● EXERCISE PROMPT: Only certain lines below are wanted: those starting at the line containing "## The three binding loops" and ending at the line containing "For the Gln98Ile", both included, each retyped exactly.

● RECORDS PROVIDED:

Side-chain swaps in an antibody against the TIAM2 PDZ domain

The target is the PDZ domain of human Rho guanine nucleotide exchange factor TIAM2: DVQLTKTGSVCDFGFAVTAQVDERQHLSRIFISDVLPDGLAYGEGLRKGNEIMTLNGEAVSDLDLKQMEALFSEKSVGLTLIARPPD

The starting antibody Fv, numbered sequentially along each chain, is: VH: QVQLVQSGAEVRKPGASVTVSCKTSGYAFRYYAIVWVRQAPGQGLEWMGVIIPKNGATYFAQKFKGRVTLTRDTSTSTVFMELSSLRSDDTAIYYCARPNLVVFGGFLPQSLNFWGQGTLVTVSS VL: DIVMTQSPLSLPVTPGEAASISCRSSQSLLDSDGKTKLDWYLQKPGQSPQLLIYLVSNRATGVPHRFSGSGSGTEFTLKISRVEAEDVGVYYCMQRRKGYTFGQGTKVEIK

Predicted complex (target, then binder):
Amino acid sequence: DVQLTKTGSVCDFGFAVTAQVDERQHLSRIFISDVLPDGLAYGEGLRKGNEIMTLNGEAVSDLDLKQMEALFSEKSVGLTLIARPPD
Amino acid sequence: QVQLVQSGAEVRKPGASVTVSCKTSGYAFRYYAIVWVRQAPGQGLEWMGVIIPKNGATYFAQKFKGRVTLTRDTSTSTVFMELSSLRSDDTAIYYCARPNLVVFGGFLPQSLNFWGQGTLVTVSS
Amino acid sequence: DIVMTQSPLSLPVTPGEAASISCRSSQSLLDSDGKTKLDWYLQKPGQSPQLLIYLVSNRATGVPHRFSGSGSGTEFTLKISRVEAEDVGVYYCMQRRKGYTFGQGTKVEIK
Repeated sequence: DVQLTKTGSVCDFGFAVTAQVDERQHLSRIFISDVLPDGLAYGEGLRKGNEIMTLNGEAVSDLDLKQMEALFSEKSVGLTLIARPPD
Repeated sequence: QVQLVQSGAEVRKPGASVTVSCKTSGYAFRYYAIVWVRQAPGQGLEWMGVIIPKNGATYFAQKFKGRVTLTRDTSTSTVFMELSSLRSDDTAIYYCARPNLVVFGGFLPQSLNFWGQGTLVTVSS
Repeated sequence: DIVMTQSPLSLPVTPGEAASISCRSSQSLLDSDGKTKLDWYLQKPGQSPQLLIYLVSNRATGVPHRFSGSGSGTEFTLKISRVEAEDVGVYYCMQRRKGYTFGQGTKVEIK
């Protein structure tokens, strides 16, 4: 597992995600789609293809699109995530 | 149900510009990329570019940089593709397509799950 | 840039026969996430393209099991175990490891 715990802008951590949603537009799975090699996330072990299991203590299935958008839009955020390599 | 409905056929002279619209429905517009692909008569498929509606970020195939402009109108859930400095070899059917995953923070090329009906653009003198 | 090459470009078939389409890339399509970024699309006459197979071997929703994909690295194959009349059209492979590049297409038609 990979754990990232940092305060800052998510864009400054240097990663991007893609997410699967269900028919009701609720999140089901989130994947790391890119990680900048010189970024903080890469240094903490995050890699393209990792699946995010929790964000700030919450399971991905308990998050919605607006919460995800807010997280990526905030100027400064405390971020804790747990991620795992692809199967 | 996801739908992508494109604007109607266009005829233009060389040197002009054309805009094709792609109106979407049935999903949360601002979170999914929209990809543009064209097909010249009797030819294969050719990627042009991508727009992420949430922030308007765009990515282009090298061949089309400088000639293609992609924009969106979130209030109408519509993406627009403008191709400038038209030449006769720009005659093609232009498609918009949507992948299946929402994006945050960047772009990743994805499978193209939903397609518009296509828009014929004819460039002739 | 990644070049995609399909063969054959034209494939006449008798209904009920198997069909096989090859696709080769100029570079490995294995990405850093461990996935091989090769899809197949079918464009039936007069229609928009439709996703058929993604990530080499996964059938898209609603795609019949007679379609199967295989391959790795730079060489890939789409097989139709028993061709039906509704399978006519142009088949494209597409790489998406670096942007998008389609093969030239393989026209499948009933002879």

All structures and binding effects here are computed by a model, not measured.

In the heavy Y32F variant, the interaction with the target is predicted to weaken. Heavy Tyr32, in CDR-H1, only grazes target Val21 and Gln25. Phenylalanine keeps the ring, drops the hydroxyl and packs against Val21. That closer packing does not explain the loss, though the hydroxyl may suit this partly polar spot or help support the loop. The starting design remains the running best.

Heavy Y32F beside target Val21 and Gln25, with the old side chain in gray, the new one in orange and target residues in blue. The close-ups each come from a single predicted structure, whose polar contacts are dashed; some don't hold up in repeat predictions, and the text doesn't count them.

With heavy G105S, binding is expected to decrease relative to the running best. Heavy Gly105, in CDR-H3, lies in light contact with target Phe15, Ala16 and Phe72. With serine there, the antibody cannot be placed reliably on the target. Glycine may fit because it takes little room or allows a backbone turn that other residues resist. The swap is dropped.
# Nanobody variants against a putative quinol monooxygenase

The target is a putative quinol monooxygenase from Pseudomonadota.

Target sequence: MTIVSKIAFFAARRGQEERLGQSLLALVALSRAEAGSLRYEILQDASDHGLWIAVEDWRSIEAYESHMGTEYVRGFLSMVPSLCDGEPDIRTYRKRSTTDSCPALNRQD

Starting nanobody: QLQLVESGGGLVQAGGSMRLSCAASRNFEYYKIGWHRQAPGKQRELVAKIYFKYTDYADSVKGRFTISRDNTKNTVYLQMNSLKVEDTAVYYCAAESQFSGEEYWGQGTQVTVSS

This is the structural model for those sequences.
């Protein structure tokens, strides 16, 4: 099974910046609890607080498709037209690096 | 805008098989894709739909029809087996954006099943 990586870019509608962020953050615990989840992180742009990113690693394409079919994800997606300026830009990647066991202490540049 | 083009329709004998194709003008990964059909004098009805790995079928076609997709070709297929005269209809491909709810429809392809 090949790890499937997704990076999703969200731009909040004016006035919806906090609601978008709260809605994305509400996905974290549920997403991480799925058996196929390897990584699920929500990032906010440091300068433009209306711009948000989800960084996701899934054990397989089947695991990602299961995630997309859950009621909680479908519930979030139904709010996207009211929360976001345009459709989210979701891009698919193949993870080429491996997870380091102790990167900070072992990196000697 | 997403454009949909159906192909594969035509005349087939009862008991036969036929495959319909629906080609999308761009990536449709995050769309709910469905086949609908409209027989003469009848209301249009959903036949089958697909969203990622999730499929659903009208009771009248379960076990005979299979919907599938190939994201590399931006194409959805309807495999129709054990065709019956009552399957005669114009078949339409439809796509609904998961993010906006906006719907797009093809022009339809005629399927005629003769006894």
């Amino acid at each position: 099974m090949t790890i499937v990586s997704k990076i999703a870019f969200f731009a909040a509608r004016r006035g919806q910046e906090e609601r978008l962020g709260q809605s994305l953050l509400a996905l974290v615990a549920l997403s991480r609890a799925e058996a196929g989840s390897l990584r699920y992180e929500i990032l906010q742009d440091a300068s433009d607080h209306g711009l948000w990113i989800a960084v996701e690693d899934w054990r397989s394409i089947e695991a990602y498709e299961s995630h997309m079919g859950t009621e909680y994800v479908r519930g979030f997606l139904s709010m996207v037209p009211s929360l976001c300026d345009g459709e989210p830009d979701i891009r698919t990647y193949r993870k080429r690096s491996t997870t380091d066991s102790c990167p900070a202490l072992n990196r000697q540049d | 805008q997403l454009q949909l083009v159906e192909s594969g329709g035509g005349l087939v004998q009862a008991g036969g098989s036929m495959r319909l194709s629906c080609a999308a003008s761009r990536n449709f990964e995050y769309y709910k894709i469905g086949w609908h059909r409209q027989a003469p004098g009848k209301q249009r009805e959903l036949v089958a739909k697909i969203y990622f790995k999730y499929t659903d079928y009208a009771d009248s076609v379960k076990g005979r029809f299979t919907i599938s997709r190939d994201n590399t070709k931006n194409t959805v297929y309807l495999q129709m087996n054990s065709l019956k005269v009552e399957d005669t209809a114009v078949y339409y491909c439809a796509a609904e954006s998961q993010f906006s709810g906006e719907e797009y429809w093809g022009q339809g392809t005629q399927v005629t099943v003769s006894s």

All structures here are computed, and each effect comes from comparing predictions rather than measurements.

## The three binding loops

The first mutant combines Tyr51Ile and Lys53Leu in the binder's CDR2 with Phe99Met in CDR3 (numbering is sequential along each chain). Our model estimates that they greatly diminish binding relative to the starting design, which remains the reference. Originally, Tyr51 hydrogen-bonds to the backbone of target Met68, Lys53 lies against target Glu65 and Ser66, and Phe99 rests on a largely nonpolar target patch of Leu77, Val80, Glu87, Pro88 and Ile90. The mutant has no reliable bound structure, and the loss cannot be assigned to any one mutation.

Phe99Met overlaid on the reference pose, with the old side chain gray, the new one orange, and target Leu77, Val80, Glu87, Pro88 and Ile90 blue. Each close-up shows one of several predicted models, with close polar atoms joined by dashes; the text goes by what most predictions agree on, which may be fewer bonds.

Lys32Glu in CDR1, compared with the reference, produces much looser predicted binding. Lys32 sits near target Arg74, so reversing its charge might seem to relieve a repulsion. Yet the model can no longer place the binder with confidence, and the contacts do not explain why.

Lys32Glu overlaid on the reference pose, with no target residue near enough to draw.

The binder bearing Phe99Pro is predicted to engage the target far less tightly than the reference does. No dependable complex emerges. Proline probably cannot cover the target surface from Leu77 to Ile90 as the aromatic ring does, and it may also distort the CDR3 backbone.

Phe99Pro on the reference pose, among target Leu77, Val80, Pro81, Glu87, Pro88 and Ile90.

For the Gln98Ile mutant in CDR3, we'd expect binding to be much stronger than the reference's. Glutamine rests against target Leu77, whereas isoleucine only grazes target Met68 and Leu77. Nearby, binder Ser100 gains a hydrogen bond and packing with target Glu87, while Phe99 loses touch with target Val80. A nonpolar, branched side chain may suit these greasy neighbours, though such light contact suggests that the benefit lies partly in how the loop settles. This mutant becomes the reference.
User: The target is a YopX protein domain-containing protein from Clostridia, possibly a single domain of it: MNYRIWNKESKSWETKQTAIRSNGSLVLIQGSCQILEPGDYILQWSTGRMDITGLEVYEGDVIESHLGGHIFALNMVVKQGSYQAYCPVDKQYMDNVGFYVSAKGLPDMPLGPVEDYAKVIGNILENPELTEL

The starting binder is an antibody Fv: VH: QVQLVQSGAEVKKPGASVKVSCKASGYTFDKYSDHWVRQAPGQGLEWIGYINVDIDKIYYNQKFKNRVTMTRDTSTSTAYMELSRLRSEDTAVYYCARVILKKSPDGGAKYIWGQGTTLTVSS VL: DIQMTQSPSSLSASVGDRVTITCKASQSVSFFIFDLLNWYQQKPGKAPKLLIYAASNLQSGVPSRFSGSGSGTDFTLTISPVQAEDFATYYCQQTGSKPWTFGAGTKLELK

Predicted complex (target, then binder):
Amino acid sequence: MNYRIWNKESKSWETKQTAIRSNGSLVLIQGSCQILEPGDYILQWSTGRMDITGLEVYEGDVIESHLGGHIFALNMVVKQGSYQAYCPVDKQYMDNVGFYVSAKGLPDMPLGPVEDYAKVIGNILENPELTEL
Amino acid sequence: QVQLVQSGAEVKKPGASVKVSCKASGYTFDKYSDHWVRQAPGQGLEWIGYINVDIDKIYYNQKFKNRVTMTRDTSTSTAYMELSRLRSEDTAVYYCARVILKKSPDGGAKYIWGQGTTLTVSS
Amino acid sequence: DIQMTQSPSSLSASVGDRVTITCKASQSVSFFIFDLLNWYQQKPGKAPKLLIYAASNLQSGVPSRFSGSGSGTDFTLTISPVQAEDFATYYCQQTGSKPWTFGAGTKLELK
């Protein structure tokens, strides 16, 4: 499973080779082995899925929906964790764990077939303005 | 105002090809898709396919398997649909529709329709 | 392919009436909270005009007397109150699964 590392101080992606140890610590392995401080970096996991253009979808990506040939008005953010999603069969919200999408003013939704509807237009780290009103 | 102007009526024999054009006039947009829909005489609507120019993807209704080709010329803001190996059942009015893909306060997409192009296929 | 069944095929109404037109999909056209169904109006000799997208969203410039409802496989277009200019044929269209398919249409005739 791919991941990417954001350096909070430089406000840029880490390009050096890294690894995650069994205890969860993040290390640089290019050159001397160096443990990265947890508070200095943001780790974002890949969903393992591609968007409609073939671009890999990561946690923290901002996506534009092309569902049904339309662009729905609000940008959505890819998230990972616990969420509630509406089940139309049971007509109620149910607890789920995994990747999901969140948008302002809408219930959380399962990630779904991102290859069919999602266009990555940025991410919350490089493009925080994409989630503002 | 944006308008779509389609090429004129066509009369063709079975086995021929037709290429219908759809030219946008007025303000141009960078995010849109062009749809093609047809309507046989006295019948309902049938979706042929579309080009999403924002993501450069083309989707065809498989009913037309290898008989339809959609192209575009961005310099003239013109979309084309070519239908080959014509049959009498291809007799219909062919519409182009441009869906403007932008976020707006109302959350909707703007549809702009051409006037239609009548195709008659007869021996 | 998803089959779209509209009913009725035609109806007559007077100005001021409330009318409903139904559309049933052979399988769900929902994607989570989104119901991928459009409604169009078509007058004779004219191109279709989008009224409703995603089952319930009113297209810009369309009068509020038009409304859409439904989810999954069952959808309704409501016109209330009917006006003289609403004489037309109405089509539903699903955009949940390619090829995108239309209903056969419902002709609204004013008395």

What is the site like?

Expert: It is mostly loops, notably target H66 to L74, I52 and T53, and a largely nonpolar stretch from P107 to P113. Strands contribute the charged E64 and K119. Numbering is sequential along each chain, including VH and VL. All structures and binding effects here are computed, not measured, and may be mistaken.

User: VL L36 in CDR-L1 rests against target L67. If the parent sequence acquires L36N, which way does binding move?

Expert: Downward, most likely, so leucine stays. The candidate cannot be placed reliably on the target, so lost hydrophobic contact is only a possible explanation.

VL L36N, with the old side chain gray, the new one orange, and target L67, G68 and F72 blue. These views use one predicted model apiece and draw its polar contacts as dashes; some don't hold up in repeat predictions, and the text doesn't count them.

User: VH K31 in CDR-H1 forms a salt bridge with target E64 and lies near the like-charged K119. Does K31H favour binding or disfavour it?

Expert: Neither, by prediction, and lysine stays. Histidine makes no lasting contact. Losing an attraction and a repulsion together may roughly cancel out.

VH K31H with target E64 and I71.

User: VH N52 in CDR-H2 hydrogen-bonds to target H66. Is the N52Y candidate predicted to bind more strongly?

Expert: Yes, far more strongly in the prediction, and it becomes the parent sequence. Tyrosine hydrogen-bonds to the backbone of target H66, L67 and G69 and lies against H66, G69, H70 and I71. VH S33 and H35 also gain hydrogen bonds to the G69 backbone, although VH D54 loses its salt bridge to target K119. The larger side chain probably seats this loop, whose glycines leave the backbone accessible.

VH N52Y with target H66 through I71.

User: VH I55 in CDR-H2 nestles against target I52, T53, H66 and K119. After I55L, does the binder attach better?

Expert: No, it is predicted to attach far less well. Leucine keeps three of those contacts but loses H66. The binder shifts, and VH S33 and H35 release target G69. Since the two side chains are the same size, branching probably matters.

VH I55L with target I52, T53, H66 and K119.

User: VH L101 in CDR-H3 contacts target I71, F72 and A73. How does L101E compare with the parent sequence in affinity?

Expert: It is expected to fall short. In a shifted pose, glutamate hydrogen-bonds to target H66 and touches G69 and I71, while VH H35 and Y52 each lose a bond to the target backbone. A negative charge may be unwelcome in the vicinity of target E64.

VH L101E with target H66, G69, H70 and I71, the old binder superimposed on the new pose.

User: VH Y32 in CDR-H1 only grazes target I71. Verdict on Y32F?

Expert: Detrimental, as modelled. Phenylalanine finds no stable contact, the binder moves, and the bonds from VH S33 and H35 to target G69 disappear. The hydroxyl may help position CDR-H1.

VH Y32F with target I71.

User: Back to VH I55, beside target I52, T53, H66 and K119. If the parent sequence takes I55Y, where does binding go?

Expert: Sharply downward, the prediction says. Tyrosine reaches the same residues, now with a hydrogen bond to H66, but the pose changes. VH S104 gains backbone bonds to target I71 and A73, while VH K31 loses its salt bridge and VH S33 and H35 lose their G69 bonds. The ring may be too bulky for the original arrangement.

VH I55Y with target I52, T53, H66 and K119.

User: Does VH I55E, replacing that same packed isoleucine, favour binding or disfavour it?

● RESPONSE:
## The three binding loops

The first mutant combines Tyr51Ile and Lys53Leu in the binder's CDR2 with Phe99Met in CDR3 (numbering is sequential along each chain). Our model estimates that they greatly diminish binding relative to the starting design, which remains the reference. Originally, Tyr51 hydrogen-bonds to the backbone of target Met68, Lys53 lies against target Glu65 and Ser66, and Phe99 rests on a largely nonpolar target patch of Leu77, Val80, Glu87, Pro88 and Ile90. The mutant has no reliable bound structure, and the loss cannot be assigned to any one mutation.

Phe99Met overlaid on the reference pose, with the old side chain gray, the new one orange, and target Leu77, Val80, Glu87, Pro88 and Ile90 blue. Each close-up shows one of several predicted models, with close polar atoms joined by dashes; the text goes by what most predictions agree on, which may be fewer bonds.

Lys32Glu in CDR1, compared with the reference, produces much looser predicted binding. Lys32 sits near target Arg74, so reversing its charge might seem to relieve a repulsion. Yet the model can no longer place the binder with confidence, and the contacts do not explain why.

Lys32Glu overlaid on the reference pose, with no target residue near enough to draw.

The binder bearing Phe99Pro is predicted to engage the target far less tightly than the reference does. No dependable complex emerges. Proline probably cannot cover the target surface from Leu77 to Ile90 as the aromatic ring does, and it may also distort the CDR3 backbone.

Phe99Pro on the reference pose, among target Leu77, Val80, Pro81, Glu87, Pro88 and Ile90.

For the Gln98Ile mutant in CDR3, we'd expect binding to be much stronger than the reference's. Glutamine rests against target Leu77, whereas isoleucine only grazes target Met68 and Leu77. Nearby, binder Ser100 gains a hydrogen bond and packing with target Glu87, while Phe99 loses touch with target Val80. A nonpolar, branched side chain may suit these greasy neighbours, though such light contact suggests that the benefit lies partly in how the loop settles. This mutant becomes the reference.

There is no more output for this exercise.